Passport photo of Max Windmüller
Max Windmüller (1920-1945), passport photo.

Transcript

Narrator On the 17th of August 1944, shortly before Paris was liberated, a train left Paris for Germany. It included a cattle wagon labelled “Jewish Terrorists.” In it were 50 Résistance fighters who were being removed from the Drancy camp near Paris – among them Max Windmüller. The commander Alois Brunner was taking them as hostages while clearing out of France. Some of the French prisoners managed to escape even before the train gathered speed. But Max Windmüller was not able to. On the 25th of August 1944, he was registered in the Buchenwald concentration camp as a “Jewish political inmate”.

Shortly before the transport left, he had an opportunity to write to a friend:

Max Windmüller “When I was at the Gestapo headquarters, my hands tied behind my back, on my knees for 24 hours, I thought about many things. [...] I also thought of all the comrades who are now in Spain. If we had not done what we did, there would have been even more victims and more comrades would have been deported to Poland. I believe this fact alone already gives us satisfaction.”

Narrator What exactly did Windmüller do?

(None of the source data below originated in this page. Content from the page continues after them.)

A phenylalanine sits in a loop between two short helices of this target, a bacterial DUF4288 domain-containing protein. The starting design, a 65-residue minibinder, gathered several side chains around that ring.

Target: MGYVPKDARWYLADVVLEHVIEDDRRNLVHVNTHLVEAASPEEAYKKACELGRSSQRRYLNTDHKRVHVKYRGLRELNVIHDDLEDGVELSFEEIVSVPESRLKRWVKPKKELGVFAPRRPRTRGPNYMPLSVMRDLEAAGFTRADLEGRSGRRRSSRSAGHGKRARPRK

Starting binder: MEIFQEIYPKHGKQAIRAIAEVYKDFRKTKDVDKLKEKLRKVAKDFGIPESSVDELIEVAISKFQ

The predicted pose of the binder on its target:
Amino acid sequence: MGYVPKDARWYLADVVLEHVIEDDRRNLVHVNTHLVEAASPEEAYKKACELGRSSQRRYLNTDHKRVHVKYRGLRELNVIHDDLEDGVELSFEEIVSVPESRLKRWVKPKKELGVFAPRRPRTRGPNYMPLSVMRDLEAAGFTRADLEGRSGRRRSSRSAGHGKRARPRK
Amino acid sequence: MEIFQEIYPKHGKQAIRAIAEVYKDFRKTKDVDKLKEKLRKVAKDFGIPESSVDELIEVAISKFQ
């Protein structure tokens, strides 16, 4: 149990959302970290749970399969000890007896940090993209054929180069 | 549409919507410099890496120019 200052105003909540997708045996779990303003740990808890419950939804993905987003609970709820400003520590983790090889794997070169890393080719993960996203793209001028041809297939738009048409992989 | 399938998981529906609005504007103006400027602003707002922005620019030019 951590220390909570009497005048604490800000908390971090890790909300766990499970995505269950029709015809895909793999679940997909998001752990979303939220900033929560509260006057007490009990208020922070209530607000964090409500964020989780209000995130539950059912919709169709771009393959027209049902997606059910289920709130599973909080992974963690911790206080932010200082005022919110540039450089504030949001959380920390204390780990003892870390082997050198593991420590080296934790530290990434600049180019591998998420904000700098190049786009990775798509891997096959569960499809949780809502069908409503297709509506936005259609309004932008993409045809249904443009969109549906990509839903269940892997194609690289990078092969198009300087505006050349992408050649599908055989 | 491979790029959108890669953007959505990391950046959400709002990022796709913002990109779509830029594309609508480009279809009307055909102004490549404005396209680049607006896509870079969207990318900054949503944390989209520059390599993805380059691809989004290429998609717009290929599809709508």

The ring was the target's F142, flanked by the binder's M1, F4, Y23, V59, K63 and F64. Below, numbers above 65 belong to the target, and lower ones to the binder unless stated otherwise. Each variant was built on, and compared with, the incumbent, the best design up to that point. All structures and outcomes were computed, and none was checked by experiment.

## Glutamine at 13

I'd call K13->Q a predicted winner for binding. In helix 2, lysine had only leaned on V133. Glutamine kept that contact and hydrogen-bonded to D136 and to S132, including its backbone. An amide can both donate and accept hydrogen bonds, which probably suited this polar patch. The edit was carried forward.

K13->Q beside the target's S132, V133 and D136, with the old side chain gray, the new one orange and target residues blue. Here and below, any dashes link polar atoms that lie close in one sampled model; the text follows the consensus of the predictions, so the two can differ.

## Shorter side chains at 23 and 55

Why did the Nazis consider him a “Jewish terrorist”?

Let’s go back in time a bit: The Windmüller family from the town of Emden in East Friesland fled to the Netherlands as early as March 1933. There, one of Max’s brothers led a group of youths who trained in agriculture to prepare themselves for immigration to Palestine. Max was one of them. In 1939 he had already boarded a ship when his friends talked him into staying and joining the resistance.

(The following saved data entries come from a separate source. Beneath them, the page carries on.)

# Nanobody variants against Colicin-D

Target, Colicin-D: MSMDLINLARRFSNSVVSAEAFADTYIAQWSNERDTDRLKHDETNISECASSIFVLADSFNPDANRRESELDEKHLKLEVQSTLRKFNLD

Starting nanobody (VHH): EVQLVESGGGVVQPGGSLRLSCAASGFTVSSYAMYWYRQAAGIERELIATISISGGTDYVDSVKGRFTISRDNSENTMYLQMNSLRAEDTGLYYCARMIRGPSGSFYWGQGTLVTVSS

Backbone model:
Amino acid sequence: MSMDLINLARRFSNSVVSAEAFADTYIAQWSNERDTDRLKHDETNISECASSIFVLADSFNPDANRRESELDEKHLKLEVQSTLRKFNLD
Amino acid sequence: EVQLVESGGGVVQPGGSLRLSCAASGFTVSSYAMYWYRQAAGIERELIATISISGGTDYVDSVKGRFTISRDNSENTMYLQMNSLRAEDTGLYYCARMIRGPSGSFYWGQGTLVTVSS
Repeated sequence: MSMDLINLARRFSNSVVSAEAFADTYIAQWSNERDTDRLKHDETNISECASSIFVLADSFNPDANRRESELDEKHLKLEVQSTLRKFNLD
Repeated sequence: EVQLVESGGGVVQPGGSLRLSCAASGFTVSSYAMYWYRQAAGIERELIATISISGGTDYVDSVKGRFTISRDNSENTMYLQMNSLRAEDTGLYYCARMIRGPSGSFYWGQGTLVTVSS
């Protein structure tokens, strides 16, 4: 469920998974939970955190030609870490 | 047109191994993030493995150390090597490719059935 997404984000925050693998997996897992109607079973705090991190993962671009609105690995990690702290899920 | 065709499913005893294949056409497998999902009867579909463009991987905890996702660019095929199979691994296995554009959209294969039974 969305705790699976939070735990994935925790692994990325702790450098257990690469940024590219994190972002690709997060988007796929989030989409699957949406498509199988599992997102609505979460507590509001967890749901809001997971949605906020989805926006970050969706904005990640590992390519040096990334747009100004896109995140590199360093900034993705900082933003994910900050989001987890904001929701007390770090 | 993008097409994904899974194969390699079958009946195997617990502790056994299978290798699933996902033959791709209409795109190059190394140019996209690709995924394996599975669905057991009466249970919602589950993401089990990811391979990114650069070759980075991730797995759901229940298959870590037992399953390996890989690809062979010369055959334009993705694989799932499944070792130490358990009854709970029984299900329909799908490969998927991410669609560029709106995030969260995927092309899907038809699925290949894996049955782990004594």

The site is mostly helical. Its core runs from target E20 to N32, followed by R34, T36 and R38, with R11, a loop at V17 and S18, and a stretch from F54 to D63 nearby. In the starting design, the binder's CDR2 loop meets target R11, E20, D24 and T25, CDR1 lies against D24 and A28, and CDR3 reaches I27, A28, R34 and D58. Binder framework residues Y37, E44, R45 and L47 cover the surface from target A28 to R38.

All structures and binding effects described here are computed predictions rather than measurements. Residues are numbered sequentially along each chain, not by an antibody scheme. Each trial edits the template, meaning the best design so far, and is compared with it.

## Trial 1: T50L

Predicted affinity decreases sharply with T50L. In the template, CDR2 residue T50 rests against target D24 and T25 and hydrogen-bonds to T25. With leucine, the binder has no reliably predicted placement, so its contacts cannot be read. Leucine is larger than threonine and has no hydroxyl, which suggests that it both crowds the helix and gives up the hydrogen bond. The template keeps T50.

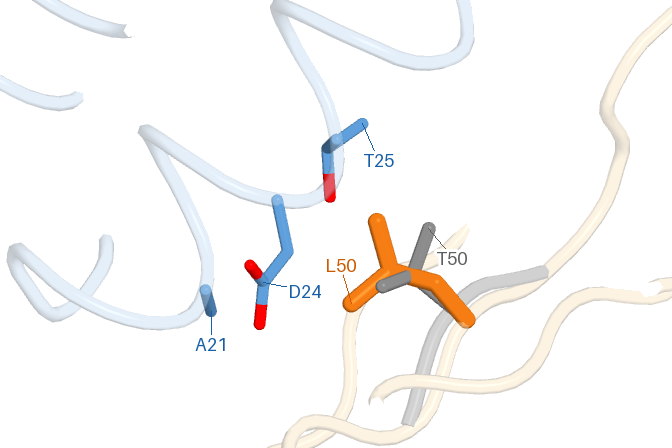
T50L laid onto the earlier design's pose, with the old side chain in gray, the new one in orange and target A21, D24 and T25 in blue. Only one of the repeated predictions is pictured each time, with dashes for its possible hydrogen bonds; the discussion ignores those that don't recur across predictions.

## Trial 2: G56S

Max Windmüller joined the resistance group of Joop Westerweel, organizing means of escape primarily for Jewish children and youth. He was arrested, escaped and was given forged documents. From then on he went by the name Cornelius Andringa, while his friends called him Cor. Together, they saved more than 400 lives, smuggling Jewish people through France, across the Pyrenees and on to Spain. In July 1944, a double agent betrayed the group to the Gestapo.

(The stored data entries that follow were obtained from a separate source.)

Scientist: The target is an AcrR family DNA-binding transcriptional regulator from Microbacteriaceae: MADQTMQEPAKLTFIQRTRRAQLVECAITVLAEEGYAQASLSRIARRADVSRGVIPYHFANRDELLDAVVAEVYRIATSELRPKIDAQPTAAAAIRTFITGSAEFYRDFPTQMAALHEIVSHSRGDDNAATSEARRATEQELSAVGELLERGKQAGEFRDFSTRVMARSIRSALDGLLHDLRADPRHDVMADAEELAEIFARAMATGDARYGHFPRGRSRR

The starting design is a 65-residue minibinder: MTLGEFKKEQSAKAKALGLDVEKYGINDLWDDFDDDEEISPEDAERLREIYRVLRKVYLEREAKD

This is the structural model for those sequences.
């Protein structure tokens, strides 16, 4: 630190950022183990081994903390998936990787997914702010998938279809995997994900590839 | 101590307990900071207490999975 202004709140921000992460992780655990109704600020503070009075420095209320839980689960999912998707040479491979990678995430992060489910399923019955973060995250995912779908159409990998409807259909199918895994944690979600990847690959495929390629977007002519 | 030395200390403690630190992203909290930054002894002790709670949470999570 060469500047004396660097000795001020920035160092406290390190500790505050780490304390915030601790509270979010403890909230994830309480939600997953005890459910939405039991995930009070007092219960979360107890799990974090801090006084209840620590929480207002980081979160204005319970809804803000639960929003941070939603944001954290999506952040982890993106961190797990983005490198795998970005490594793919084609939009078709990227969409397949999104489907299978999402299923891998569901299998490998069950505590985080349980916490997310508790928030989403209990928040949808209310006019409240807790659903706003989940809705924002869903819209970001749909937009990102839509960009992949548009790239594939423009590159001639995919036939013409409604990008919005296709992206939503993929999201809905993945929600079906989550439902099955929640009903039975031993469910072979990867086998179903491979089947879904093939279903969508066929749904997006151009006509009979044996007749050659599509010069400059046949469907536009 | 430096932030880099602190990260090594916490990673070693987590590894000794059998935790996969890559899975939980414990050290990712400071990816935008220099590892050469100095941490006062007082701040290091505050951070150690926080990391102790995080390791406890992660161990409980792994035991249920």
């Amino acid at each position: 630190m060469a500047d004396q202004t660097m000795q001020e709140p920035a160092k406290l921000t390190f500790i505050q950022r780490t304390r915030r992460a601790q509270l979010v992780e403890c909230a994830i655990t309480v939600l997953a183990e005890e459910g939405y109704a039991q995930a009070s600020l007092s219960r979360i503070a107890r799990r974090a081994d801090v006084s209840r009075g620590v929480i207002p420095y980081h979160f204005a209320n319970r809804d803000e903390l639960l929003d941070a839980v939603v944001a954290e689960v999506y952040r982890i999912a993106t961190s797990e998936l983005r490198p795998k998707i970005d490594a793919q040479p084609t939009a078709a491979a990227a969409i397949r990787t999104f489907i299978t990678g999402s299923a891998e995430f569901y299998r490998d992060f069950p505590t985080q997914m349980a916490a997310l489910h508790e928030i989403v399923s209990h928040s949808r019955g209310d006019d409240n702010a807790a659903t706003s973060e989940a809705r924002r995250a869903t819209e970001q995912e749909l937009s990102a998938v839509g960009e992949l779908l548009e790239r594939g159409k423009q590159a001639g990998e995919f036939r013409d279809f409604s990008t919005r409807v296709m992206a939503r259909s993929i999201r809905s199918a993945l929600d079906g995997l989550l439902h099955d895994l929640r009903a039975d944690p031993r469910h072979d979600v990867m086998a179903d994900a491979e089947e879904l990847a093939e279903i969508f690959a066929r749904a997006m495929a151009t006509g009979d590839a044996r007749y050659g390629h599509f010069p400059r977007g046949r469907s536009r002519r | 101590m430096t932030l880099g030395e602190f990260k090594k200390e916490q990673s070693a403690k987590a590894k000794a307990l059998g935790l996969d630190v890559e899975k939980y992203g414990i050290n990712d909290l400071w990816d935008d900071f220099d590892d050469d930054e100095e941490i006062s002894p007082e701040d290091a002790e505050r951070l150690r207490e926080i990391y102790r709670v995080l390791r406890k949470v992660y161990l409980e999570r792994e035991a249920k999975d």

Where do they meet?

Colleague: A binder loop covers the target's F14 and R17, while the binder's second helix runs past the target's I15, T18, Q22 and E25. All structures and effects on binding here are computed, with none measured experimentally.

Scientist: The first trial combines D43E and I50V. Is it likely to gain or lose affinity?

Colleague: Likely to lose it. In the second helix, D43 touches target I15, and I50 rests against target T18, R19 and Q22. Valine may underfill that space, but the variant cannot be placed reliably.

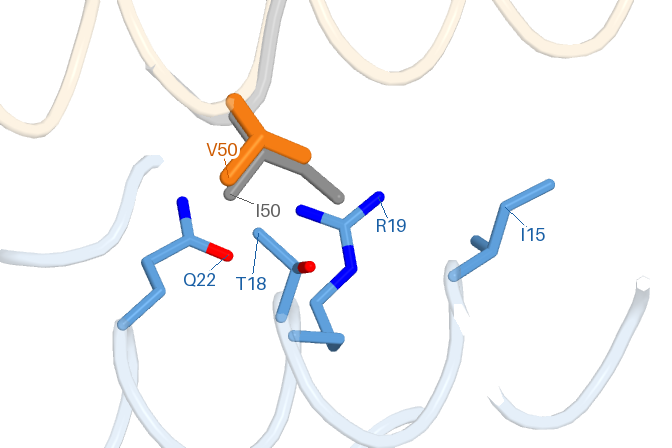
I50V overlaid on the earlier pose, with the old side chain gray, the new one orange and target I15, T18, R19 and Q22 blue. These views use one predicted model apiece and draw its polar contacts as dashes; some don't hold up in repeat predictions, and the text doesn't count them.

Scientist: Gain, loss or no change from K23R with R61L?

Only days before his second arrest, Max Windmüller wrote in a letter to his Brother:

Max Windmüller “If in the end, I fail and [...] fall, I will know that my efforts were not in vain and that the pains of fighting were worth it for the people, who deserved it. Even if I should be subjected to the hardest torture, I will not buckle, I will not bow my head to the scum of humanity. I have the will and I am duty-bound to fight to the end.”

Narrator One day before the liberation of Buchenwald, the SS abducted Max Windmüller, a friend of his, and nearly 4500 further inmates, taking them in open wagons to Flossenbürg. From there they went on a death march toward Dachau. Max fell seriously ill. His friend Paul Wolf remembered:

Paul Wolf “Cor had become terribly emaciated [...]. Between Winklarn and Rötz near Cham, Cor could go no further, no matter how much he thought of the effort, of France and of the chaverim. His throat had seized up, he no longer spoke and was tired. He staked everything on one chance, just so he could rest for a moment. But the SS did not let that happen. They shot right away.”

Narrator The next day, the inmates came across American troops and were freed.